%%

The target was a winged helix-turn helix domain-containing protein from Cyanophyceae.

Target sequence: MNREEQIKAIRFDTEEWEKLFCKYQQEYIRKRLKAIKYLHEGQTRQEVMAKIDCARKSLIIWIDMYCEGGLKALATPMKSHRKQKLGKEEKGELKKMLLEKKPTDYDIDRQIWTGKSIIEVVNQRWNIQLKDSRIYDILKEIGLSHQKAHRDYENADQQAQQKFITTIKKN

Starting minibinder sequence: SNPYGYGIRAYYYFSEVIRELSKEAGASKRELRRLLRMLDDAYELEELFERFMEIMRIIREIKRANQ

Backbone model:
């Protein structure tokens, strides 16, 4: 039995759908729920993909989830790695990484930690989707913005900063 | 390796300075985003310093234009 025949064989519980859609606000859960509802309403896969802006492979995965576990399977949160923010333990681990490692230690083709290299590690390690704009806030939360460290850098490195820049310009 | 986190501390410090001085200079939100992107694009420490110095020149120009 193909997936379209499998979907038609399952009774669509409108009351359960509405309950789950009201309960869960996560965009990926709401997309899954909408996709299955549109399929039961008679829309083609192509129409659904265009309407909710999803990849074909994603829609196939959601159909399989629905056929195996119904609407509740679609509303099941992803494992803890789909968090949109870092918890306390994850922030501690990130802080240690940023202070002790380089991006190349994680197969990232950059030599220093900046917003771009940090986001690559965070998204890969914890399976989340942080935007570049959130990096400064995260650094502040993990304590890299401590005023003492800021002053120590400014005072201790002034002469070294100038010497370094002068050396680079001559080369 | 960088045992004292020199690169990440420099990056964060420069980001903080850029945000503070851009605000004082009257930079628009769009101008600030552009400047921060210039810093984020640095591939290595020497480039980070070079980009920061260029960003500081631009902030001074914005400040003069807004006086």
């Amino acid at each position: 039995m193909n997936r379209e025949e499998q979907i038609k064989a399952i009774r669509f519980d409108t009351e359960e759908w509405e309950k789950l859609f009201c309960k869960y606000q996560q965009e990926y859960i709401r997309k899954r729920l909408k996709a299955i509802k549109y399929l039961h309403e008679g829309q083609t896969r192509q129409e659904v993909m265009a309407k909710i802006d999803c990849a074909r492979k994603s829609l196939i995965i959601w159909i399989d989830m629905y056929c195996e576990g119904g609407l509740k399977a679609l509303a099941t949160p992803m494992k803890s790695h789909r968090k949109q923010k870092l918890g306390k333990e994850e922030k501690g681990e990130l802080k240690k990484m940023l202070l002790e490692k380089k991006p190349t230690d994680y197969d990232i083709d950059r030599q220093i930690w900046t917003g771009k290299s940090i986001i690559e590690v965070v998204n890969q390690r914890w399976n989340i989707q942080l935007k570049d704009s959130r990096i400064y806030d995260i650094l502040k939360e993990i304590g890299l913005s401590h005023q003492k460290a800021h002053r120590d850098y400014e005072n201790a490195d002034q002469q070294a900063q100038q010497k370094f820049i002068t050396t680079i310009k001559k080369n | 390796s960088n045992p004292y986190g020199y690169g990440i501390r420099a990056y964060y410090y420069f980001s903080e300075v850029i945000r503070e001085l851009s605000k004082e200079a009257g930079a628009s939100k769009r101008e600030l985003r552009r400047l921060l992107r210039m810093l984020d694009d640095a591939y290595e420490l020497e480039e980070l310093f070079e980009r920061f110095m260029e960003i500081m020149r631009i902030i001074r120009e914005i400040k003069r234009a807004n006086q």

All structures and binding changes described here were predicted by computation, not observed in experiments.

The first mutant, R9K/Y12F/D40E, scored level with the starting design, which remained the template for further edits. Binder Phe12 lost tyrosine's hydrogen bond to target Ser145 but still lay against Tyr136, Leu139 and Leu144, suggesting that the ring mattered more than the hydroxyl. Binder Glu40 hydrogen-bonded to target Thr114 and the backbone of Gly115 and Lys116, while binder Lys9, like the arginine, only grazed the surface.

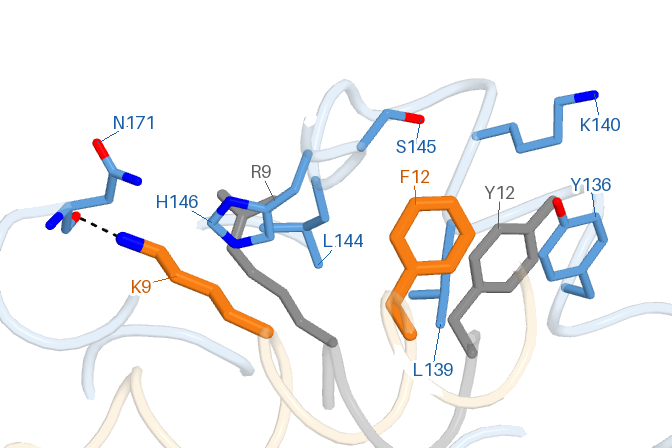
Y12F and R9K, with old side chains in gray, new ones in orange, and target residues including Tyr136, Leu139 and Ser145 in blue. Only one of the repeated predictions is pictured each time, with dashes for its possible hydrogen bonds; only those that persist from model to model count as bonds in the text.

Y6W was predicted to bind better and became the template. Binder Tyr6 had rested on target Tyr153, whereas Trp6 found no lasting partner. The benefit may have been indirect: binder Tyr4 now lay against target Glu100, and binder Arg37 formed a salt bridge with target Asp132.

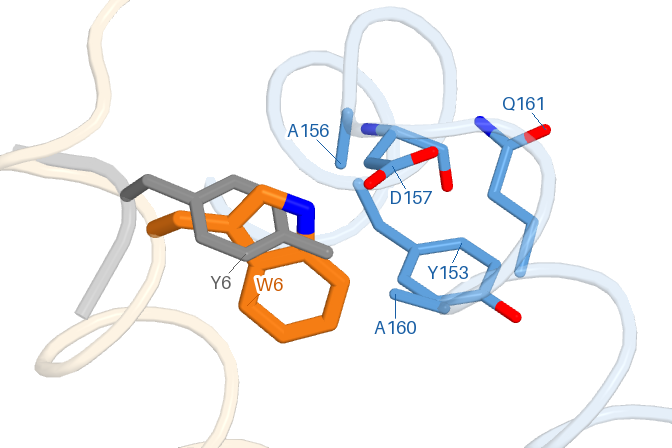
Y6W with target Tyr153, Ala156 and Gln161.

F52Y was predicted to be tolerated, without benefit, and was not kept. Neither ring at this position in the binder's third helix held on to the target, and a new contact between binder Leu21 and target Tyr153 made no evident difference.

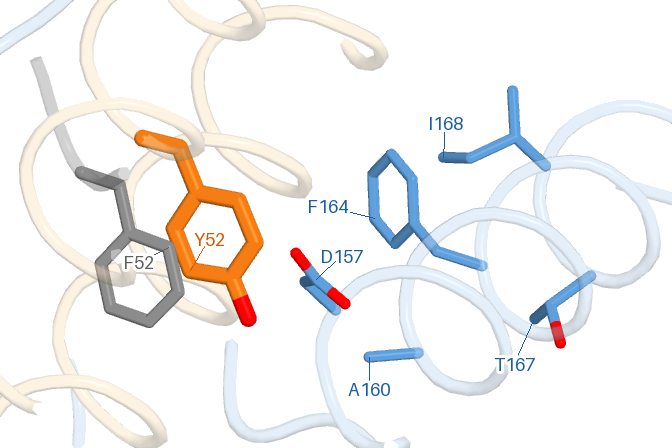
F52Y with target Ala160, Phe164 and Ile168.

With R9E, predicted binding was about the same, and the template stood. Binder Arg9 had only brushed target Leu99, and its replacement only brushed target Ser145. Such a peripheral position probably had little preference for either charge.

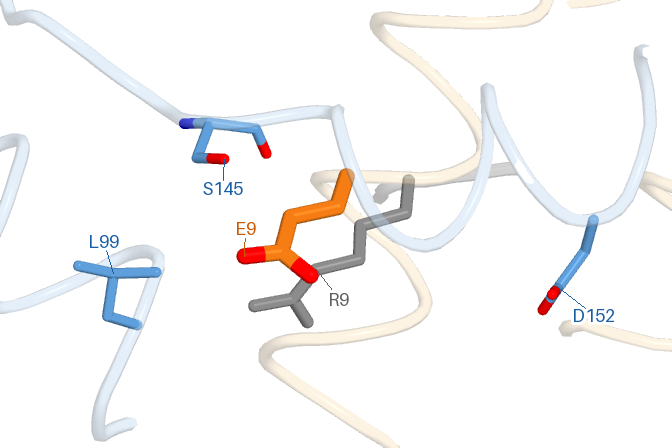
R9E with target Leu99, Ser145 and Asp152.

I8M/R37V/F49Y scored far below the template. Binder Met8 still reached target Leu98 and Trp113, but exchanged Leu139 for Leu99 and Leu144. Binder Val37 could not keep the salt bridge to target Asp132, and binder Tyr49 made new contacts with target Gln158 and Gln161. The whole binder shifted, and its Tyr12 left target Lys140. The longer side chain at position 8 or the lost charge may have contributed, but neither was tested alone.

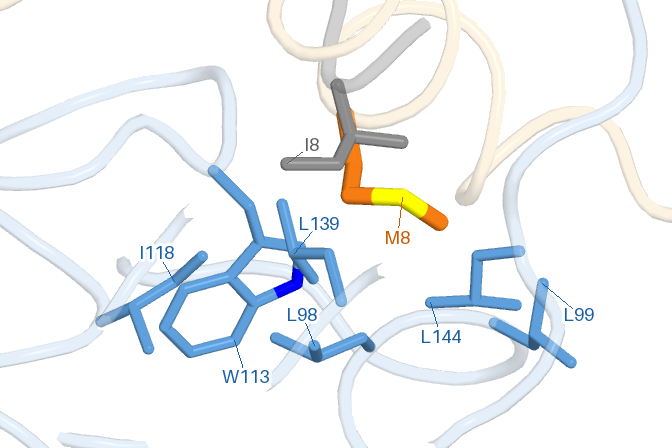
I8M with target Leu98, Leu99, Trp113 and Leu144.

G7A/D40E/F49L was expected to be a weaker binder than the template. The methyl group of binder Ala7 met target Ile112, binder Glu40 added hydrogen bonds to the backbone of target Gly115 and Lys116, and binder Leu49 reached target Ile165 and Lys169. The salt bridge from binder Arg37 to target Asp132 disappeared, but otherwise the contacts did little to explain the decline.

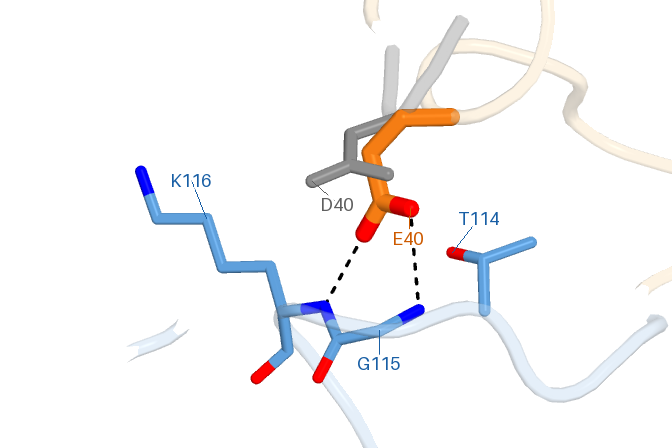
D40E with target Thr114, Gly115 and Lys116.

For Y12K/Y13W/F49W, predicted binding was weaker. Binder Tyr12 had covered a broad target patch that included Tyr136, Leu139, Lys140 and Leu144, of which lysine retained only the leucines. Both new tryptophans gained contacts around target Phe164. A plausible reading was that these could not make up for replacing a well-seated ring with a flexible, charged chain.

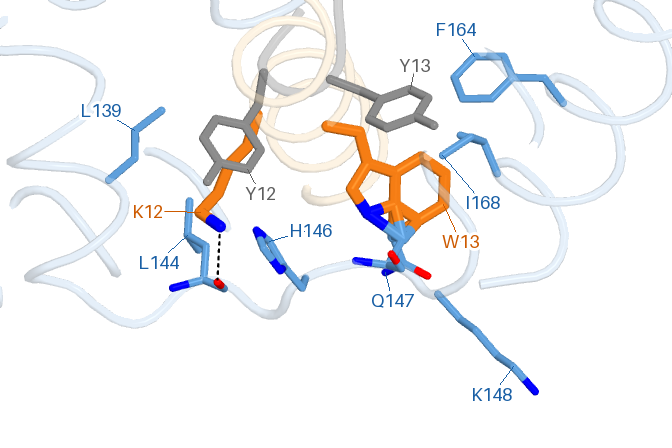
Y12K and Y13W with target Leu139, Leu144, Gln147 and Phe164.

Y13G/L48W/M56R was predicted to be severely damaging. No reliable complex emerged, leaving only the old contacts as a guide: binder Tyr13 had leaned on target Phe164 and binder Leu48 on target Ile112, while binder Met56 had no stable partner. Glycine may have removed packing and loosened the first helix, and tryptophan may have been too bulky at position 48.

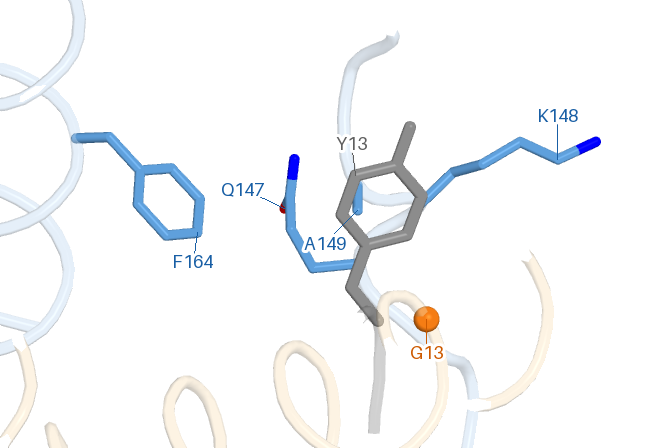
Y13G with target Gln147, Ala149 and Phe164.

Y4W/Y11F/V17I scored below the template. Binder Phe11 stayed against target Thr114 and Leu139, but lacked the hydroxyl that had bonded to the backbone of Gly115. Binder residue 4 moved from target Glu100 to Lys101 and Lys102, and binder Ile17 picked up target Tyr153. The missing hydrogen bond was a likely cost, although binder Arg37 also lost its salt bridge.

%%
%%

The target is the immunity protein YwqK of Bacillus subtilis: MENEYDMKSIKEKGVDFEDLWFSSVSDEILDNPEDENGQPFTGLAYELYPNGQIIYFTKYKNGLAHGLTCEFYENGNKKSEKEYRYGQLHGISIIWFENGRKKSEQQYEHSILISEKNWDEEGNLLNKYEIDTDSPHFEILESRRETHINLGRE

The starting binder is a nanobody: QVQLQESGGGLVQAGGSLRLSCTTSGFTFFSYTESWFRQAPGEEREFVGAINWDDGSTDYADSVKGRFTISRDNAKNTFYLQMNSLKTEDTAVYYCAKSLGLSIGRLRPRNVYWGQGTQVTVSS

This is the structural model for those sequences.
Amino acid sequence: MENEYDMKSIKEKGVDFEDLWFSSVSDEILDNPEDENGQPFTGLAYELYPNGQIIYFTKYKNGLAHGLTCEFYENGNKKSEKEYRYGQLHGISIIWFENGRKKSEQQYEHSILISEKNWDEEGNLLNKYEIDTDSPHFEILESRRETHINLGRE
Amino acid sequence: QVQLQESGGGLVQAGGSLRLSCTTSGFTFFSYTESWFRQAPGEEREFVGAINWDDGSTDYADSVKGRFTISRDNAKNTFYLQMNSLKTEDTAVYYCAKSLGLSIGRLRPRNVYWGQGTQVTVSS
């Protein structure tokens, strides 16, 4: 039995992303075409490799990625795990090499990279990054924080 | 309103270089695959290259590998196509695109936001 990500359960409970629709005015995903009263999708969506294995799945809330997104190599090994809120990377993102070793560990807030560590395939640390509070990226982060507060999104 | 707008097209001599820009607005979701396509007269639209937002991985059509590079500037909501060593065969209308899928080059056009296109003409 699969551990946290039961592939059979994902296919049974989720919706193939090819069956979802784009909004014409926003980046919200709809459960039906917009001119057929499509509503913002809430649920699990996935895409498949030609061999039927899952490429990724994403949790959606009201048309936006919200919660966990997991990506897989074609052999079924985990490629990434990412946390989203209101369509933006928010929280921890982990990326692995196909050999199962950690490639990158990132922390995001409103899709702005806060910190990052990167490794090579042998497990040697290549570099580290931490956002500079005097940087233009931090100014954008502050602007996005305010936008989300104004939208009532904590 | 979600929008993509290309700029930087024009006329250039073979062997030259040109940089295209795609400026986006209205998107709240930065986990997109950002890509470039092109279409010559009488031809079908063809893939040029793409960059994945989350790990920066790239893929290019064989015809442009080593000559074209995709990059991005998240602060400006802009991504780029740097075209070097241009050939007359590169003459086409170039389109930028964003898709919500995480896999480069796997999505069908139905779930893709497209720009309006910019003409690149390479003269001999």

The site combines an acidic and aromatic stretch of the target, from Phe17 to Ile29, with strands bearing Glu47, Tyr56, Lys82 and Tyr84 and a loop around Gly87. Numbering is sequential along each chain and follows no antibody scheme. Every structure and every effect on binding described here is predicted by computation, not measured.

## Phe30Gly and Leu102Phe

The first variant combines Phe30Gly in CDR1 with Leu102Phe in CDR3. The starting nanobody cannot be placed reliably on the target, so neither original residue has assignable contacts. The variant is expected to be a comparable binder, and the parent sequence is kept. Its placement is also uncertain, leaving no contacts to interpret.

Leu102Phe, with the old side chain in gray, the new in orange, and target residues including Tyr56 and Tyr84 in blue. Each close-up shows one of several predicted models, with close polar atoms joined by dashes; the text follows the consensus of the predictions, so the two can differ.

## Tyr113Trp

%%
%%

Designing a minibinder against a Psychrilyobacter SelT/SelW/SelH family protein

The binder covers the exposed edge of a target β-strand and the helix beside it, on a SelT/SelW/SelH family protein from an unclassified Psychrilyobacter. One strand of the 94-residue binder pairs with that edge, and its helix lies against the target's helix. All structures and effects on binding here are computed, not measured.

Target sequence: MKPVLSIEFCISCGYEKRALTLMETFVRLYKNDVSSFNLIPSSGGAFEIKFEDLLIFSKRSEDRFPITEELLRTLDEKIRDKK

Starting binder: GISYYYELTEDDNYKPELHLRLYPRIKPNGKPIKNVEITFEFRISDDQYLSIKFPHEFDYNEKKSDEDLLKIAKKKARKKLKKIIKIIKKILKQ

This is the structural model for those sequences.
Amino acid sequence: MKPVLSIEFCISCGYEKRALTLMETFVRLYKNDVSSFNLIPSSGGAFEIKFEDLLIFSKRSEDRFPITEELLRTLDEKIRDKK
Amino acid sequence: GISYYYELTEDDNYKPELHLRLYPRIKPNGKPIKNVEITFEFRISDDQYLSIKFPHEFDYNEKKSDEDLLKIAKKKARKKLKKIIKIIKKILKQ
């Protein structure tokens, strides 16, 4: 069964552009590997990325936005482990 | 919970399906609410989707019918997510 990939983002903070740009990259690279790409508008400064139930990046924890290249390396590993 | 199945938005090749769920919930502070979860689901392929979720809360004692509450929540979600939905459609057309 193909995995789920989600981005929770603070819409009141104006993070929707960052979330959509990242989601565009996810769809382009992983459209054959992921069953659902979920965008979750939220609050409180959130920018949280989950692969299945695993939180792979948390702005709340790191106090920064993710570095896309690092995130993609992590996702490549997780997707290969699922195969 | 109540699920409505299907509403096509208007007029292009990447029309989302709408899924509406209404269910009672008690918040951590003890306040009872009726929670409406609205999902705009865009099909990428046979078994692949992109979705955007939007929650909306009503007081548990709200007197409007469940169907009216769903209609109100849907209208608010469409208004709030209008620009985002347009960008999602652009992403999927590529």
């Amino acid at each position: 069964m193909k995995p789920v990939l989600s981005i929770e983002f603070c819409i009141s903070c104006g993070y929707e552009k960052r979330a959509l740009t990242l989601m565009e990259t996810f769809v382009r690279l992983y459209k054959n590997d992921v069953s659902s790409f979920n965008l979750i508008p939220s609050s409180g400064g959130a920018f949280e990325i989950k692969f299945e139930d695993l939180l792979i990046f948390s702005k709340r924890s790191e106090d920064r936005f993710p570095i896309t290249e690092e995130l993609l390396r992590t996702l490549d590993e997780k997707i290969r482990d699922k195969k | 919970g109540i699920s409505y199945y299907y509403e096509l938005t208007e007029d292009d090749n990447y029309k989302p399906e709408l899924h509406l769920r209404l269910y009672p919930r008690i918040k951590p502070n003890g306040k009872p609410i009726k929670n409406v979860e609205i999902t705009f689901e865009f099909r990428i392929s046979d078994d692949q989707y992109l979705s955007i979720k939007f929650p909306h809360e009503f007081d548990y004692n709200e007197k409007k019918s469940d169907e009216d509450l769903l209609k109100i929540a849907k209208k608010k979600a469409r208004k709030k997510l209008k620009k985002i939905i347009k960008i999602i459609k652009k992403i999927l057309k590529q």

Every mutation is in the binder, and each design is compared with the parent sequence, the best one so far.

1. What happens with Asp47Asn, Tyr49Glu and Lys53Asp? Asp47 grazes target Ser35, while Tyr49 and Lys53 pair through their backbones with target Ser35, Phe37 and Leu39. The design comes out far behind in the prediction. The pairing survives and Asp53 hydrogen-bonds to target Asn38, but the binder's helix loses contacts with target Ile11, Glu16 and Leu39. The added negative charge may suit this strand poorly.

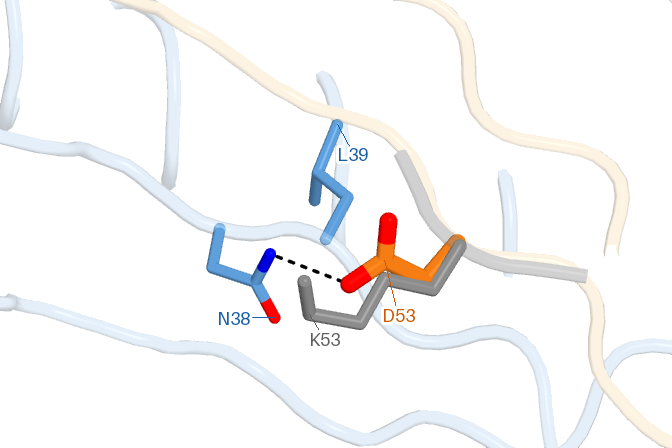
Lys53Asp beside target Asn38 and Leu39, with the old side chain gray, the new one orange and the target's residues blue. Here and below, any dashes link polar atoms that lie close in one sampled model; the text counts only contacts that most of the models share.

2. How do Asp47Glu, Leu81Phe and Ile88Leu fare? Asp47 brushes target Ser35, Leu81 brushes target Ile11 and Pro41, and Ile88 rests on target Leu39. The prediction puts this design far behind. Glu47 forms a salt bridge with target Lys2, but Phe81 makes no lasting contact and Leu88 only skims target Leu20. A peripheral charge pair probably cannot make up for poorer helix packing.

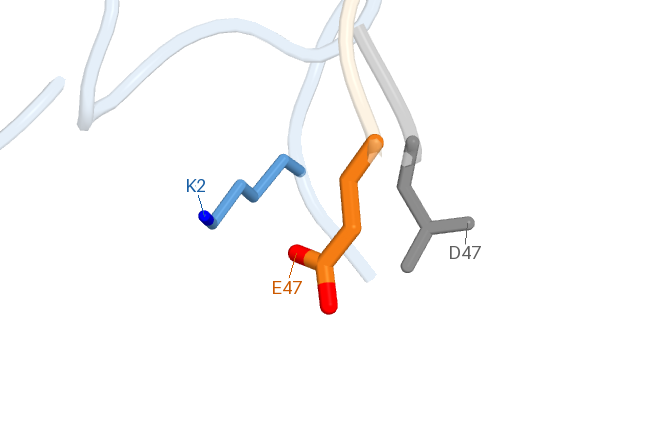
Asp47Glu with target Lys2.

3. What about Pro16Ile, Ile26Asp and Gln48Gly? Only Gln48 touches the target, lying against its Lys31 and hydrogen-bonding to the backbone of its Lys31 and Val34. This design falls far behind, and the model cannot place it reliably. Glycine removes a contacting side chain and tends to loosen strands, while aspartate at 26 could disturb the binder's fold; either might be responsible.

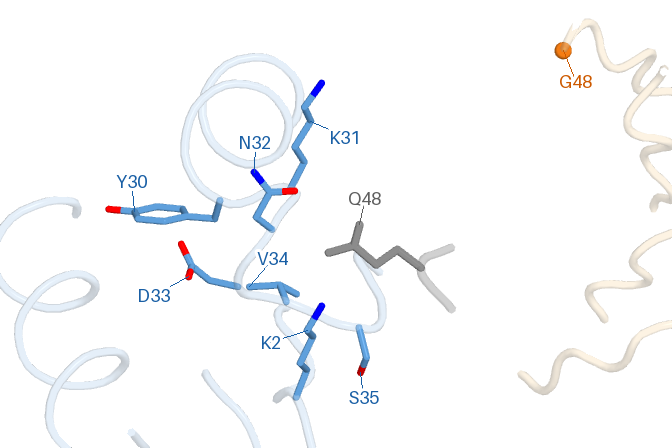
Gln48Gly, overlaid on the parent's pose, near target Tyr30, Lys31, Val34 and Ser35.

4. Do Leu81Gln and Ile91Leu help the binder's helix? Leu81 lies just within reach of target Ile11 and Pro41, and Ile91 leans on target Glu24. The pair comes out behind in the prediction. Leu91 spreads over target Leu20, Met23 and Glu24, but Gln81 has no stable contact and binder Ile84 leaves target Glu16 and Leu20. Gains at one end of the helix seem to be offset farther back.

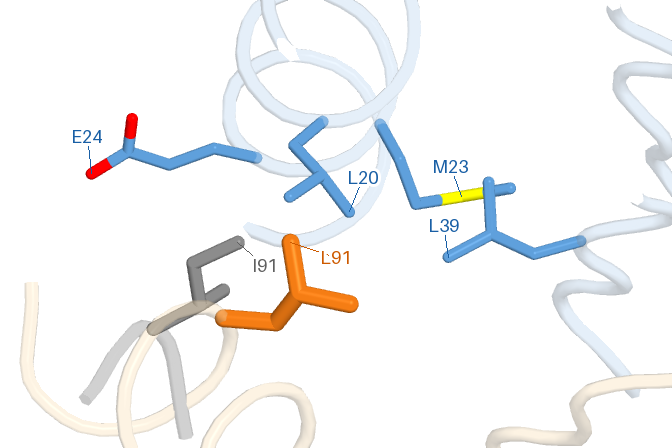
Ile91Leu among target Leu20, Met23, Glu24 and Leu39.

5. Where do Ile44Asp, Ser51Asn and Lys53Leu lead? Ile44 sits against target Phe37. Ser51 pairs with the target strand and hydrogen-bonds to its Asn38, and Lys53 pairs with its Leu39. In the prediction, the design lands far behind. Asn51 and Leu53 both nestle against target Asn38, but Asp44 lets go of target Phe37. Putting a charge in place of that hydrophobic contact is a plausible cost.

%%

--- Work item ---
The answer consists of the lines above that include the word "Every", each copied exactly.

--- Expected output ---
The site combines an acidic and aromatic stretch of the target, from Phe17 to Ile29, with strands bearing Glu47, Tyr56, Lys82 and Tyr84 and a loop around Gly87. Numbering is sequential along each chain and follows no antibody scheme. Every structure and every effect on binding described here is predicted by computation, not measured.
Every mutation is in the binder, and each design is compared with the parent sequence, the best one so far.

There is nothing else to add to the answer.